I haven’t seen my grandchildren since last December, a week before they moved, when we all said goodbye in my driveway. My husband, our daughters, and their families, all of us hugging with masks on, all of us pretending that Scotland is just a short plane ride away, no farther than a trip to the West Coast with a stop in Chicago. All of us ignoring the possibility that it would be a virus and not distance that would keep us apart.

My husband comes from a long line of stiff upper-lippers. Look for the silver lining. He does. And my kids do, too.

I try.

My son and his family, which includes a dog that ended up detained in Germany for a few days, made it safely to their new home in the middle of a pandemic. They didn’t get sick on the plane. They didn’t get sick in the long, isolated months after. Not even heartsick.

Spring came and with it, so did hope. Euan, who is 8 and the youngest of the grandchildren, FaceTimed to show off the raised garden he was planting in a little patio off the small house he now calls home. Home, before January, had been a New York City apartment. He didn’t have a garden there, just a bean plant he grew from seed in a Dixie cup he kept on a windowsill. In Scotland, he was growing zucchini and strawberries and tomatoes and eggplant, he told me.

Last week he FaceTimed to show me his full-grown produce. “These are the strawberries,” he said, turning the phone so that I could see. “And these are the tomahtoes,” he added, broadening his “a” like an Englishman. “And this is aubergine,” the British word for eggplant. “And this is courgette,” another British word. It means zucchini. I had to look it up.

Euan has changed so much since December. He has more words, different words. And fewer teeth. “I’ve lost 10 in total. Six in New York and four in Scotland. And look. I have another loose one,” he said. And he wiggled it. And I saw.

My son got vaccinated in the spring. So did his wife. Here in the states we, his parents, his sisters, and their families were fully vaccinated by early summer. When the United Kingdom lifted restrictions, we would fly over. That’s what we said.

In the meantime, in June, my son flew home for business and we saw him for two days, hugged him — all of us — for the first time in 17 months. We felt freedom in the air. We felt ourselves relaxing. We laughed. We talked. We planned.

On Aug. 2, when Scotland relaxed its restrictions for fully vaccinated travelers from the United States, I went online — eager to book a flight. My husband, who reads to the end of everything, who reads even the fine print, had misgivings.

The Delta variant was surging in the South by then, the numbers of people with COVID-19 increasing in the United States every day. The requirements for flying, for entering a country, for exiting a country, the protocols were in flux.

What happens if we test positive when we arrive in Edinburgh? What happens if we infect the kids? What happens if the rules change and we can’t leave Scotland?
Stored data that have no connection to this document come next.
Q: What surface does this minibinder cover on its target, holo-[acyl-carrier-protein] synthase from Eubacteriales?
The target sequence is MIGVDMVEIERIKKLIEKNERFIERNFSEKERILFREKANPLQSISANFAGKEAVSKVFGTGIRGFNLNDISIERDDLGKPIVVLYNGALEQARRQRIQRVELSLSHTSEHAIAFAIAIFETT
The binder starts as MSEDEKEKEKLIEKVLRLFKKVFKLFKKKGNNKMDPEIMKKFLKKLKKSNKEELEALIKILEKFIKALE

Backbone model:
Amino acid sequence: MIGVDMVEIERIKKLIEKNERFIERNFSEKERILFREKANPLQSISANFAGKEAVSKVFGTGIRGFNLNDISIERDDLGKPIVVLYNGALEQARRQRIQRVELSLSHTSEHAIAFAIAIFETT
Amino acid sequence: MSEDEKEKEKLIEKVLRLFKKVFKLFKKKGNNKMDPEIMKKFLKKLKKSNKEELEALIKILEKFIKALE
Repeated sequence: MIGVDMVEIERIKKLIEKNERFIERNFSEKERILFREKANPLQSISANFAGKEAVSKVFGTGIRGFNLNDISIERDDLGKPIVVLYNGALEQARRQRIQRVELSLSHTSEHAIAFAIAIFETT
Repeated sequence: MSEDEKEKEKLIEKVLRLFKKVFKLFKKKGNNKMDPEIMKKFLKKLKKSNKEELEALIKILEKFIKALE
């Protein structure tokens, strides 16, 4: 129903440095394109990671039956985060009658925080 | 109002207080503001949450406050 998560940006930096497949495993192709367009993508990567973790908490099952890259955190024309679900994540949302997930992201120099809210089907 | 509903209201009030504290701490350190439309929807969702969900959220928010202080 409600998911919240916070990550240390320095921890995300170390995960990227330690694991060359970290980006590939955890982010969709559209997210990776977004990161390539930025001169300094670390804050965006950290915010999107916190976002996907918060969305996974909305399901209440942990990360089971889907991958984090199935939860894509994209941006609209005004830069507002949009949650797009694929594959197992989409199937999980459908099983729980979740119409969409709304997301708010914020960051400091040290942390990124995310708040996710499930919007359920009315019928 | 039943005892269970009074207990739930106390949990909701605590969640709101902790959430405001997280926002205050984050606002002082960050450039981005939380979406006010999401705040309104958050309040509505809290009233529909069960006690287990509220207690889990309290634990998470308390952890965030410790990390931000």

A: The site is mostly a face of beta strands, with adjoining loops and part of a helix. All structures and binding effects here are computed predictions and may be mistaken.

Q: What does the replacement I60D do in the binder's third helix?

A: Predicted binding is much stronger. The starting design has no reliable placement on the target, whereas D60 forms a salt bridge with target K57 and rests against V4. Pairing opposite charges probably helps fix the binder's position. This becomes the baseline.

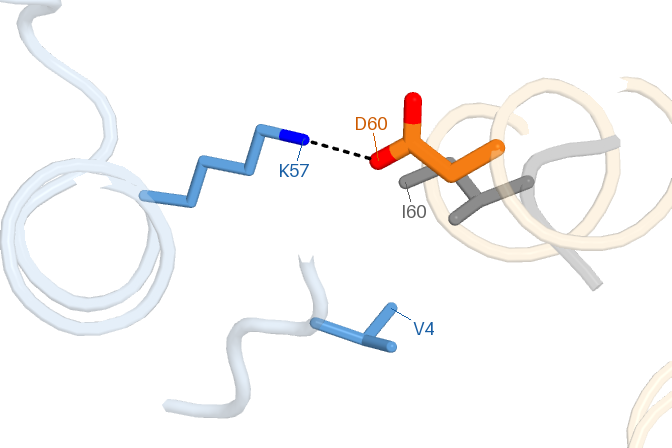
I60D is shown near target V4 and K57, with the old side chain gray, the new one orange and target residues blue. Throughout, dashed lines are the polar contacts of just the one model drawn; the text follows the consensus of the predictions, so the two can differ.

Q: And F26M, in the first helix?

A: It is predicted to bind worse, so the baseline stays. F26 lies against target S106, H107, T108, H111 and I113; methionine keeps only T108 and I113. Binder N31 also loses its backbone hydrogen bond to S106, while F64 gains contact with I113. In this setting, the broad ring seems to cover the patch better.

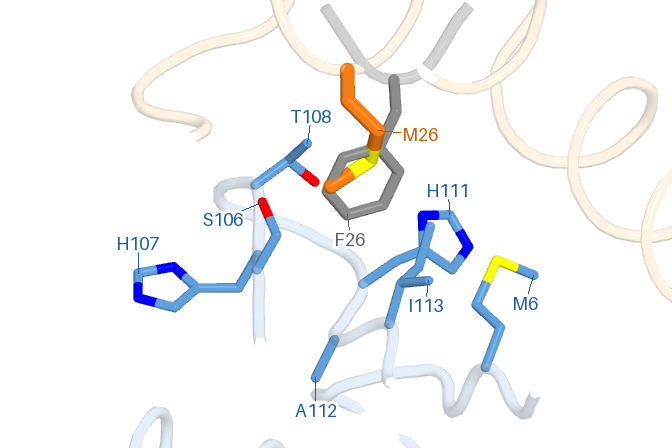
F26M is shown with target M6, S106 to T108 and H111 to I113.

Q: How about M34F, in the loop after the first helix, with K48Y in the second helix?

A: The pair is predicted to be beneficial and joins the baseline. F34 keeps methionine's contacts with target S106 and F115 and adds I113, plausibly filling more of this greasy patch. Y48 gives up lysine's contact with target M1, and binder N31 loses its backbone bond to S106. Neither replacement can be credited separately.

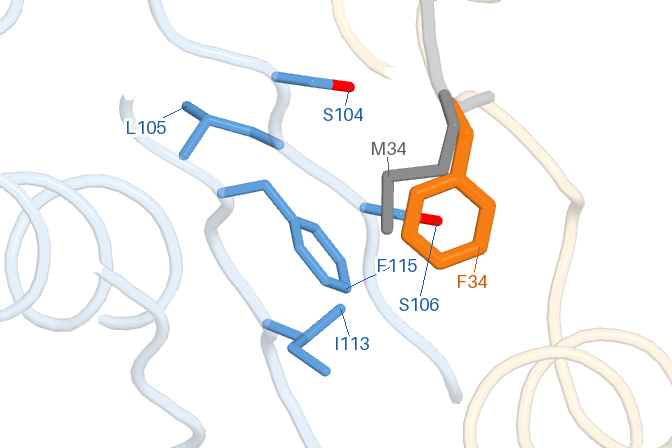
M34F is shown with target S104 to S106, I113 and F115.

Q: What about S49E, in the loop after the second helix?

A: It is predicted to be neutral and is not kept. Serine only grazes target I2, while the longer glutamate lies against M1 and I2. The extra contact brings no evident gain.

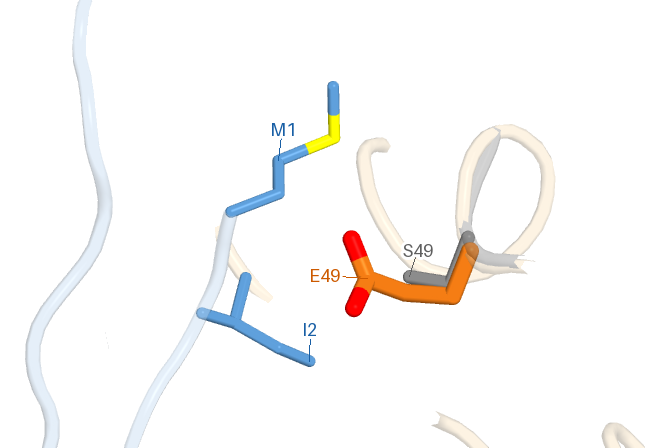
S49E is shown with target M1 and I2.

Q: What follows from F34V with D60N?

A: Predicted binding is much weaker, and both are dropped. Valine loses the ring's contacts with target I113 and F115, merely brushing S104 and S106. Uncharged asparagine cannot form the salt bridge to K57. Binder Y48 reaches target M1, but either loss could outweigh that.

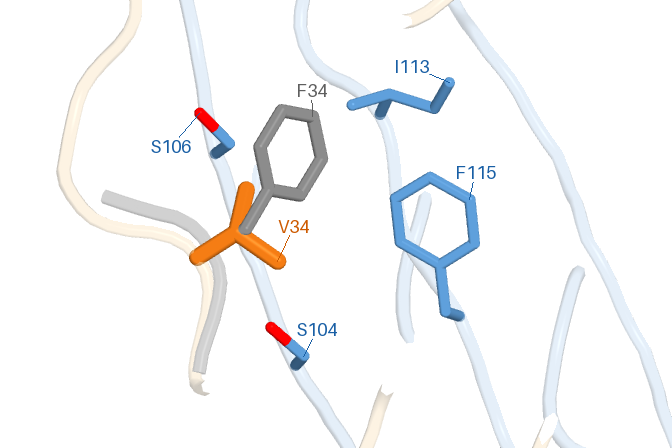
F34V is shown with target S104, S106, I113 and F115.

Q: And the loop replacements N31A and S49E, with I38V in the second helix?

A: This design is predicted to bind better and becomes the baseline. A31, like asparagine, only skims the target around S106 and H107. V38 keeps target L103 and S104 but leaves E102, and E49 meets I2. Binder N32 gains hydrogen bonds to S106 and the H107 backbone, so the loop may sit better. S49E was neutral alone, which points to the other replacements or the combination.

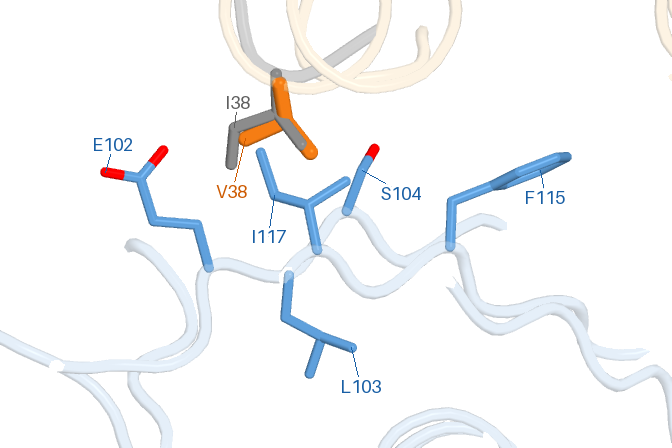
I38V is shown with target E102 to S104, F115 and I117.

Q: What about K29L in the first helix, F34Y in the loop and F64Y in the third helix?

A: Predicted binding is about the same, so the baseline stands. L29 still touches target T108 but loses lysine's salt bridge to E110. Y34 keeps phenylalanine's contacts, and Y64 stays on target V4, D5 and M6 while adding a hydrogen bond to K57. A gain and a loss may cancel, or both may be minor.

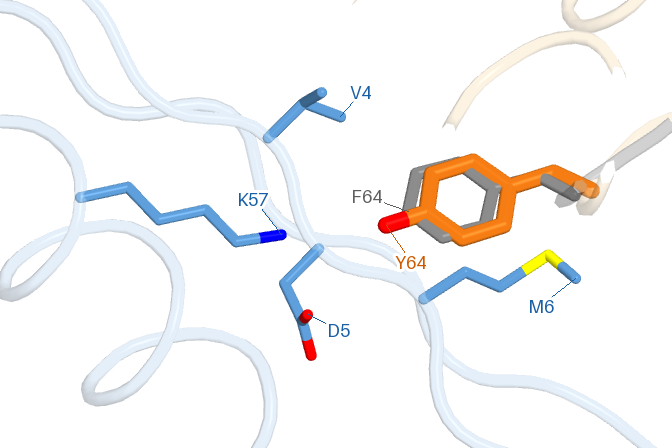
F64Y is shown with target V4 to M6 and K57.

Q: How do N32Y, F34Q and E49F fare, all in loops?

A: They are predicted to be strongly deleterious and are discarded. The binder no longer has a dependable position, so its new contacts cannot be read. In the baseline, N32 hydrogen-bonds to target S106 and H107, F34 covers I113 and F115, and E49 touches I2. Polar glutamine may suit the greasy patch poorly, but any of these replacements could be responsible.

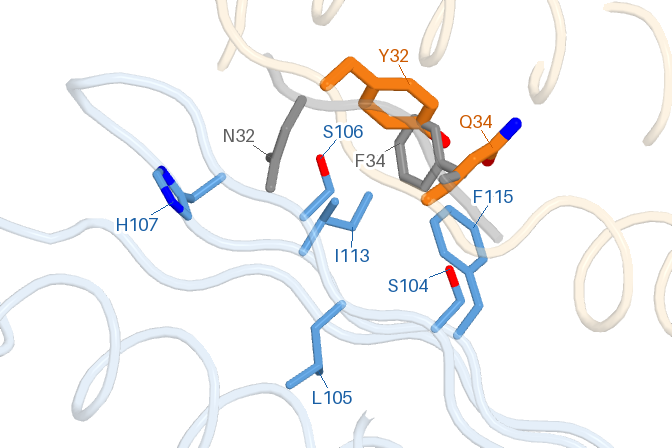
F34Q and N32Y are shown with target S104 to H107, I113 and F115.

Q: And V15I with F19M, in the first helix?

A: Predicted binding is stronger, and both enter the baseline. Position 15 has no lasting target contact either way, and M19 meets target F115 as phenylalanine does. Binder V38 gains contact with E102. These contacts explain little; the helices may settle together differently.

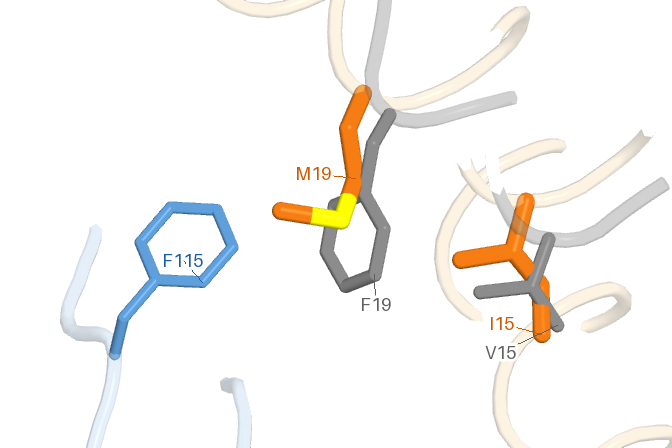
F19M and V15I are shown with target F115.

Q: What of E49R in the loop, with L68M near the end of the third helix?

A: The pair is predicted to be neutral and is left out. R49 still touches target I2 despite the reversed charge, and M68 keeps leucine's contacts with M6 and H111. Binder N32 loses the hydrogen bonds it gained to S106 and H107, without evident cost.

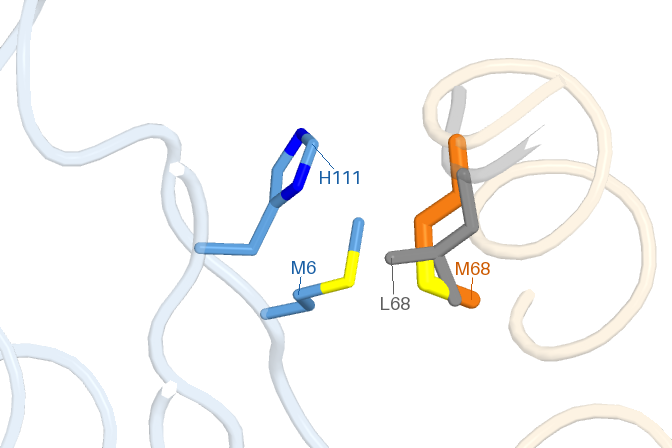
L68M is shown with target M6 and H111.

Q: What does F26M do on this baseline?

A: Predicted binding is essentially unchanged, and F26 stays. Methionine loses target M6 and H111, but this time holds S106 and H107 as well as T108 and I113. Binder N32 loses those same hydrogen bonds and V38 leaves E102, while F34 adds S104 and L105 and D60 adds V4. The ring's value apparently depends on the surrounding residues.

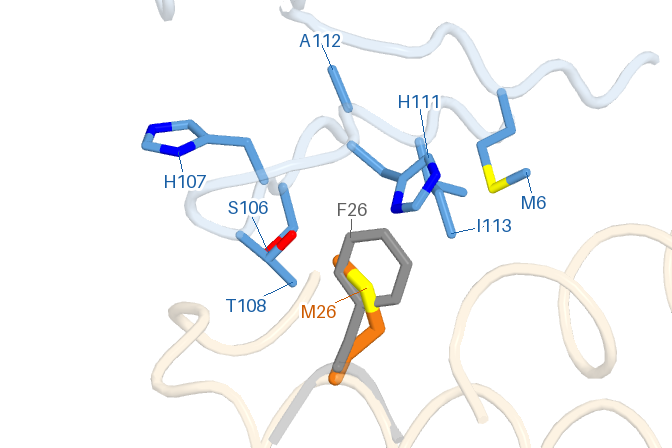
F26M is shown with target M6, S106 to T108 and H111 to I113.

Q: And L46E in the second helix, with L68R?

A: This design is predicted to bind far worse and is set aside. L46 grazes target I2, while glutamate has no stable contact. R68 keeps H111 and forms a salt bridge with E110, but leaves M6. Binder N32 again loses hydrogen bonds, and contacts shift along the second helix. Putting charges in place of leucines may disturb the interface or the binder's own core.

What happens if the United States closes its borders and we can’t get back to the States?

My husband says we are living in the Land of I Don’t Know. He has said this since the beginning of the pandemic, when we were wiping down groceries and disinfecting mail.

I don’t know what’s next.

I don’t know about school or travel, about next week or next year.

I don’t know when this will end.

“I don’t know when we’ll be over,” I say to my son.

“It’s OK, ma,” he says to me.

And I look at him and I see him and I hear him because of technology that didn’t exist for all the centuries before this one.

And I am grateful.

But I am sad, too. Because in this Land of I Don’t Know, I know all that I am missing.